Despite that, some lawmakers and at least one witness were cautious about bringing the hammer down on companies who rely on arbitration to settle disputes.

Victor Schwartz, co-chair of the public policy practice group at Washington-based law firm Shook, Hardy & Bacon LLP, contended that private arbitration is cheaper and faster for claimants than taking their cases to court.

Employees or consumers who have a dispute with a company may have a hard time finding a lawyer to take their case, he added, and may be subjected to the delays of an overburdened judiciary.

Schwartz also took issue with characterizing contractual arbitration clauses as forced, especially when it comes to consumers.

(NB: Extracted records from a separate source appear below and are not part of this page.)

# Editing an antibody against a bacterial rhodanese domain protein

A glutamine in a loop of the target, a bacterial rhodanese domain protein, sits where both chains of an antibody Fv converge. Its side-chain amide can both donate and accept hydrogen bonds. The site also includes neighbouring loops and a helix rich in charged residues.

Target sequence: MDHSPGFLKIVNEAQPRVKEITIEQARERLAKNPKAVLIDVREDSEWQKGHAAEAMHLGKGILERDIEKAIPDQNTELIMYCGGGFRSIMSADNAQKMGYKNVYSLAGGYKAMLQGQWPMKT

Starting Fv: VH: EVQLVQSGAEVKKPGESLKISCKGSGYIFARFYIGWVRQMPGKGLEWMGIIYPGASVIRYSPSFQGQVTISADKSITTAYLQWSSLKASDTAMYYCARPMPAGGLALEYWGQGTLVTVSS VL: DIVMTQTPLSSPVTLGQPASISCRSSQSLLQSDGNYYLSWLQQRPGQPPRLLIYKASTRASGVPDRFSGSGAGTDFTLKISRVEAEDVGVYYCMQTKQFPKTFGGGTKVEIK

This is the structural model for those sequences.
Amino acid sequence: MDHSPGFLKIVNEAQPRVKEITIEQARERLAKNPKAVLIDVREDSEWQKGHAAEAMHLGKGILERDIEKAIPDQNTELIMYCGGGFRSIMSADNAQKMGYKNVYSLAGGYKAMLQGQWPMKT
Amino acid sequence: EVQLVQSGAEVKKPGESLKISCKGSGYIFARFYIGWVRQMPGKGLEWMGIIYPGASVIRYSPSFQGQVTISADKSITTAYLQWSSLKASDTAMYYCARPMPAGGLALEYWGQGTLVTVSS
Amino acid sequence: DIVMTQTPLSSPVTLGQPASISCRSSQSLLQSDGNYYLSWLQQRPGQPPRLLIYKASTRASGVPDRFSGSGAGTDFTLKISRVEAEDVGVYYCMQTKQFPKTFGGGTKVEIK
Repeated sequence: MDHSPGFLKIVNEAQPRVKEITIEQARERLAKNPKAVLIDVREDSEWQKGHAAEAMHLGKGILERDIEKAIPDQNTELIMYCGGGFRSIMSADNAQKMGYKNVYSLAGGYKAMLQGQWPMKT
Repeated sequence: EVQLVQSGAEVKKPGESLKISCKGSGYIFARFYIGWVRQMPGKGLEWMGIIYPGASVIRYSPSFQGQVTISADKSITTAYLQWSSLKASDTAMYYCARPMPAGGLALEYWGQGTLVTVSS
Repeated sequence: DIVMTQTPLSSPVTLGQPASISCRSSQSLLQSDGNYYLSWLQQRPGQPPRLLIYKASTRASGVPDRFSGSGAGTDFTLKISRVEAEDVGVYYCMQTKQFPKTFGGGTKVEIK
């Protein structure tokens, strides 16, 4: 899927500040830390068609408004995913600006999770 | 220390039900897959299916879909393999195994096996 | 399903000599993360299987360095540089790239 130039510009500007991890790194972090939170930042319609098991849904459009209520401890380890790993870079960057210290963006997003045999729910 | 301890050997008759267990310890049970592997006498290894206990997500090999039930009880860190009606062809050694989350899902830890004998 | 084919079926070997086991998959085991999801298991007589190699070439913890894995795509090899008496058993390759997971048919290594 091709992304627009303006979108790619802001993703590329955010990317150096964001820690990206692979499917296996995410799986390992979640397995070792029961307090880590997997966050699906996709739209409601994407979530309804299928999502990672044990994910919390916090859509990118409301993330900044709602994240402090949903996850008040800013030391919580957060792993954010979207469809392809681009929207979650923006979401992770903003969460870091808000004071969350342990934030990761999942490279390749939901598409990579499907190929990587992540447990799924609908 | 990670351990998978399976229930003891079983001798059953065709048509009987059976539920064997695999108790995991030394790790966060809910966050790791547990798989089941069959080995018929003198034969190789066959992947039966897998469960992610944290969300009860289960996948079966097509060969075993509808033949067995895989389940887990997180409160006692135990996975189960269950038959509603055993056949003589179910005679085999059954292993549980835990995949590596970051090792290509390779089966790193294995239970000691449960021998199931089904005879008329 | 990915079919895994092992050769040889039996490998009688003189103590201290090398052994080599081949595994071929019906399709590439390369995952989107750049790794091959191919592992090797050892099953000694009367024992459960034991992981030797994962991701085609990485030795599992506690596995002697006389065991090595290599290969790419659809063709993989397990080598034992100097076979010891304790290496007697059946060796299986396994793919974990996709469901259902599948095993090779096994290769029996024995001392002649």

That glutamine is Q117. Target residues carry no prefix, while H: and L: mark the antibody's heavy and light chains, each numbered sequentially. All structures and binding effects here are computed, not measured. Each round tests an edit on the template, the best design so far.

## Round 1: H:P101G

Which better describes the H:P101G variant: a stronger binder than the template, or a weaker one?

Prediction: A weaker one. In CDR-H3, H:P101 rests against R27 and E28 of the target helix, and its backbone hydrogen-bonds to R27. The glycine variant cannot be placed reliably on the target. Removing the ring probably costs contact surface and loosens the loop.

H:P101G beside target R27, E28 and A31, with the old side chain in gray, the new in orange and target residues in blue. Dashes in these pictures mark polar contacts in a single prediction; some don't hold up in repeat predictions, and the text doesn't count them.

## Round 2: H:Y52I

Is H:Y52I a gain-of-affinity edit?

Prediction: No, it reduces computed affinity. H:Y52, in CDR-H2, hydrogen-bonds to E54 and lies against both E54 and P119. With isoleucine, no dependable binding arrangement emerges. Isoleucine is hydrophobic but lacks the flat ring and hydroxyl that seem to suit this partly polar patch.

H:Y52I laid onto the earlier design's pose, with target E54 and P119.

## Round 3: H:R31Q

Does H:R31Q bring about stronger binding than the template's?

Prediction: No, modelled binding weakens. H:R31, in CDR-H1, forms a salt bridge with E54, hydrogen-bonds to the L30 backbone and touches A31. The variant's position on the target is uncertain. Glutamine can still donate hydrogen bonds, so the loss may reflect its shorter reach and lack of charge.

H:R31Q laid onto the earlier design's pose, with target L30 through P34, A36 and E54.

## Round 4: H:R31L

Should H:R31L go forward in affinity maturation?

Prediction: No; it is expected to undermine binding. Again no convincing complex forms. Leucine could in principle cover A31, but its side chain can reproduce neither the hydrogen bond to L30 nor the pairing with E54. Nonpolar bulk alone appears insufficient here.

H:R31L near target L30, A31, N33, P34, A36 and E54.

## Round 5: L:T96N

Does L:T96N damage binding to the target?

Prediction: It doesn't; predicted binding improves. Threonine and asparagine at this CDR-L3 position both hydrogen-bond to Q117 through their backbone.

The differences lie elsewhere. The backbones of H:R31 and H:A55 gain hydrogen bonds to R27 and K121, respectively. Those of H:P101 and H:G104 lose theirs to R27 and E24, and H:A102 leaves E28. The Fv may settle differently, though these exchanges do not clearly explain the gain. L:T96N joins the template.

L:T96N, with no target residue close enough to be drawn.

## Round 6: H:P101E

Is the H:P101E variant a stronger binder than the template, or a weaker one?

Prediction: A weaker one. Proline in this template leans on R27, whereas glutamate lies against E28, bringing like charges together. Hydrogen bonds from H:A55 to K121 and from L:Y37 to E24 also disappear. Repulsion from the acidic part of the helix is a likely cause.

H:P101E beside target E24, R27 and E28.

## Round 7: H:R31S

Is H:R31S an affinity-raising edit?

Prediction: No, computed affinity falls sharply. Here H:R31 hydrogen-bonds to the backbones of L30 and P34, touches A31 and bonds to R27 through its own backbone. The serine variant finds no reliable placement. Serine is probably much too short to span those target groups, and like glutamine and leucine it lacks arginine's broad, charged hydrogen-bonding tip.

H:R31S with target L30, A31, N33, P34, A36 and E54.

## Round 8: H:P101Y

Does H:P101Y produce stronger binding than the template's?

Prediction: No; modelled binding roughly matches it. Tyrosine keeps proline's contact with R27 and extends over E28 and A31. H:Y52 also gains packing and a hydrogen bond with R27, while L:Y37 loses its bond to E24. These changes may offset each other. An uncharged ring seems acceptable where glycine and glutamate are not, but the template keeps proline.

“In most instances, it’s not really forced,” he said. A consumer looking to buy phone services, for example, can choose a company that does not require their users to agree to such a provision — or they can opt out altogether.

However, Schwartz said he would support federal regulation of arbitration clauses in employment contracts related to discrimination based on age, race, military service or other factors.

“Carefully drawn rules should regulate such contracts,” he argued.

Arkansas Senator Tom Cotton appeared to back Schwartz’s comments about the cost and efficiency of private arbitration compared with litigation, pointing to the witness’s claims that “claimants tend to do just as well” in arbitration as they do in court.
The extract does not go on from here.